2. Money for Purchasing

  • Do you need to refinance or obtain a HELOC to get money for your purchase? No lender will refinance on a home that is currently on the market. Owner occupancy refinances are cheaper than investment refinances.
  • If you're using the proceeds of the sale of your home to purchase a new home, you do not want to receive them as a check because your bank may put a hold on the funds. A wire transfer can solve this complication. We can transfer your funds straight from one title company to another.

3. Moving Costs

  • If you're relocating for a new job, it may be important to consider the total cost of moving. Have you looked into whether or not your new employer will cover some of your moving costs? If not, you may need to have some cash available for movers, minor cosmetic updates, and/or deposits on the new house.

4. Repairs / Updates

  • If you know you qualify for an insurance claim, these may take some time to complete. If it is an unavoidable or a major repair that will be discovered through an inspection such as a sewer repair, roof repair, structural repair, HVAC issue, etc., it may be worth addressing before listing the home.
  • The only repairs we advise completing before listing your home are cosmetic and other improvements that would bring a higher offer to the home.
  • If your home is going to be vacant when listing, you may want to consider staging the home to enable buyers to envision the entire potential of the home.

5. Timing

  • While it is common knowledge that selling between Thanksgiving and the New Year is less than ideal, July and August are historically slow times to sell a home. This is due to many people being on vacation. A little known fact is that January and February are extremely busy for home buying because people get their tax returns and inventory is low.
  • Do you have somewhere to go or is there a vacation you're already planning in order to accommodate showings on your home?

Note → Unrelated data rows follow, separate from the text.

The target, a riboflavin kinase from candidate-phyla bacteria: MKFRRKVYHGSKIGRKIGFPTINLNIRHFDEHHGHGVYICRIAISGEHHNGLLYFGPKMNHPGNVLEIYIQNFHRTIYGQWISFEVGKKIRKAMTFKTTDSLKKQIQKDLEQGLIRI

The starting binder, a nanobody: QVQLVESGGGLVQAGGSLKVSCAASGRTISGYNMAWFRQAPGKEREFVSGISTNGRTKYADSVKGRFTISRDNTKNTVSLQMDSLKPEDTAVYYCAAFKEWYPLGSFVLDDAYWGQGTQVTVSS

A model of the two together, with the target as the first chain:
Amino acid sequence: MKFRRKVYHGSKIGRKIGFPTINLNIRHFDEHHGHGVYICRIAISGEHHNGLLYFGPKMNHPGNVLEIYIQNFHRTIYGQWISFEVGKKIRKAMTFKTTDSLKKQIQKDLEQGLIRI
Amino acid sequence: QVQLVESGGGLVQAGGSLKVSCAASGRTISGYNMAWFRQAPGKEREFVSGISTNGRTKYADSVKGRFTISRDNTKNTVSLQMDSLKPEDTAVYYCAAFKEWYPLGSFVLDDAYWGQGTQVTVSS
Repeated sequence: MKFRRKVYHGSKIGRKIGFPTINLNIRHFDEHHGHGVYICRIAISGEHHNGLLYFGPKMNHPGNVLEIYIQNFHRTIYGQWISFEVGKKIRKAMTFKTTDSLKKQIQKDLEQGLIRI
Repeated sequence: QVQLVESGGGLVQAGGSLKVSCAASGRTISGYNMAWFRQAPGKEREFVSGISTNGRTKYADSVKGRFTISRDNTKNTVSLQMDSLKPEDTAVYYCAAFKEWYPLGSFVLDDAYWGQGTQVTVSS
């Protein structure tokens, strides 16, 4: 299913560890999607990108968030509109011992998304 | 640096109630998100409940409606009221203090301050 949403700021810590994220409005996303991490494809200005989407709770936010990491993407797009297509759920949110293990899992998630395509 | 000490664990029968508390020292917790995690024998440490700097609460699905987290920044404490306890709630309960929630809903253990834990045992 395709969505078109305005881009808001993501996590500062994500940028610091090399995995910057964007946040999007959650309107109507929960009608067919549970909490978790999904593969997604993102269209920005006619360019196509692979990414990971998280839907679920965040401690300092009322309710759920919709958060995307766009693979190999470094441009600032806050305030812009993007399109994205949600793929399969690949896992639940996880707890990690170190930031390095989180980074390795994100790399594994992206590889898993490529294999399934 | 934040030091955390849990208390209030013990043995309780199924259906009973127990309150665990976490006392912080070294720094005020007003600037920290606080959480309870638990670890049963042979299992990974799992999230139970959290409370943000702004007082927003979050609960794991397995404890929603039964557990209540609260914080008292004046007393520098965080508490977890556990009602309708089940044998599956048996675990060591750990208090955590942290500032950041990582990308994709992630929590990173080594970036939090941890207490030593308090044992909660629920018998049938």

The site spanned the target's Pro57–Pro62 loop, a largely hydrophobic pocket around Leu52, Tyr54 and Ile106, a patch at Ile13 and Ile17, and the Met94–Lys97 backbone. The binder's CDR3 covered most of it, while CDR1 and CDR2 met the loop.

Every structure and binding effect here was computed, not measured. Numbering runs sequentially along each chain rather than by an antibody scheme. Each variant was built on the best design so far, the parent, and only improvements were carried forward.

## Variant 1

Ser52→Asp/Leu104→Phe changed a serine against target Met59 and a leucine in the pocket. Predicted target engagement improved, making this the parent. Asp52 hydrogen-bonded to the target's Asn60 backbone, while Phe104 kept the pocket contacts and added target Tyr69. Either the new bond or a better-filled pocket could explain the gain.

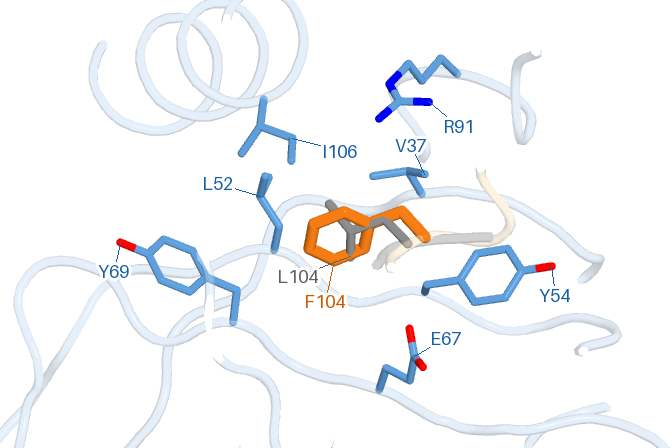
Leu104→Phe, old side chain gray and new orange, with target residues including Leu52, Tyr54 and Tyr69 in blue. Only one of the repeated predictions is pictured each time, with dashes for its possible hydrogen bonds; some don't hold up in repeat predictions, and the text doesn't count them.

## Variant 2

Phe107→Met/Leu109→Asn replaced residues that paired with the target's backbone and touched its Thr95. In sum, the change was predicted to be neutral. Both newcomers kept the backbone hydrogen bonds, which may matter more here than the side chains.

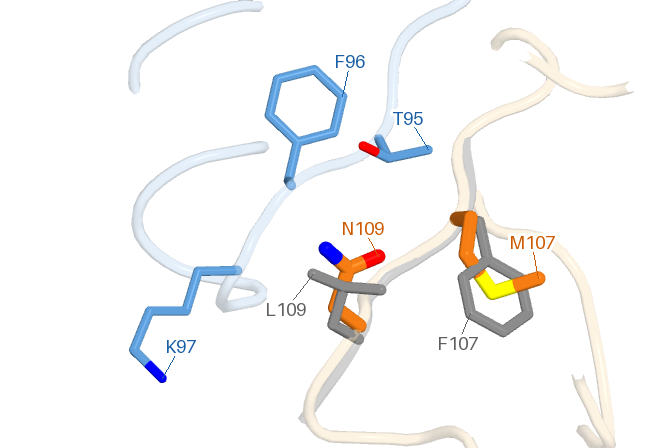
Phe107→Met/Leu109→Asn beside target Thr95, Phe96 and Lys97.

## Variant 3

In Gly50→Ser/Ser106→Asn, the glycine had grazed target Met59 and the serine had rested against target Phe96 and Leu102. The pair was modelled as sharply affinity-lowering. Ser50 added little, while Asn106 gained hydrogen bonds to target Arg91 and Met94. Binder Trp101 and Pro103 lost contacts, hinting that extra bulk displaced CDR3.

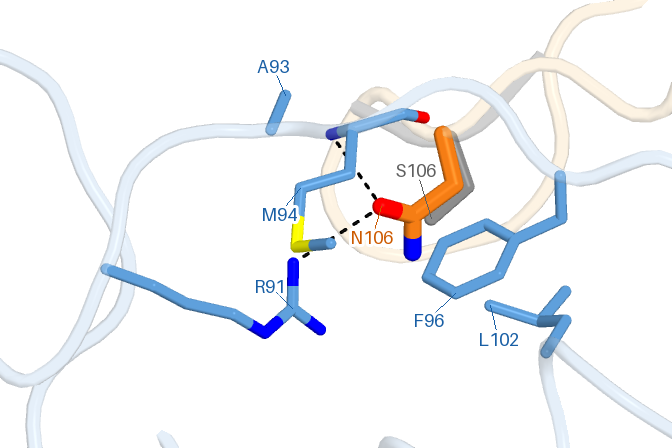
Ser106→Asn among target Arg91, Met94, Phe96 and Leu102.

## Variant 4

For home showings, you may have to leave the home for large periods of time.
  • Do you have a place to board your pets during the day for showings? Sometimes you will not receive very much notice about showings.
  • When considering photographing your home, it is important to note that photographers only work on weekdays. It takes 24 hours after the photos are taken for them to be delivered. Combined with wait times to reserve the photographer and the fact that photos take time to be delivered, at least a one-week lead time is recommended for photography.
  • The ideal day of the week to list your home is on Thursday. I will advise you on the average days it takes to get an offer on your home. After an offer is accepted, the escrow process until closing usually lasts 30 days.

6. Handing Over the Home

  • While this may not be a deciding factor in whether or not to sell your home, the transfer of utilities is an important consideration. The title company will transfer the water bill for the new buyers and seller, but you will be responsible for canceling electricity gas cable, and other utilities.
  • Unless the contract specifies that you have to have the home professionally cleaned it must be left as clean as it was for showing or the inspection, whichever was cleaner.
  • If applicable, your HOA (homeowners association) might charge and likely does charge a fee for transferring to a new owner. This can range from a couple of hundred dollars to 1% or more of the home price. It's important to understand these costs in advance.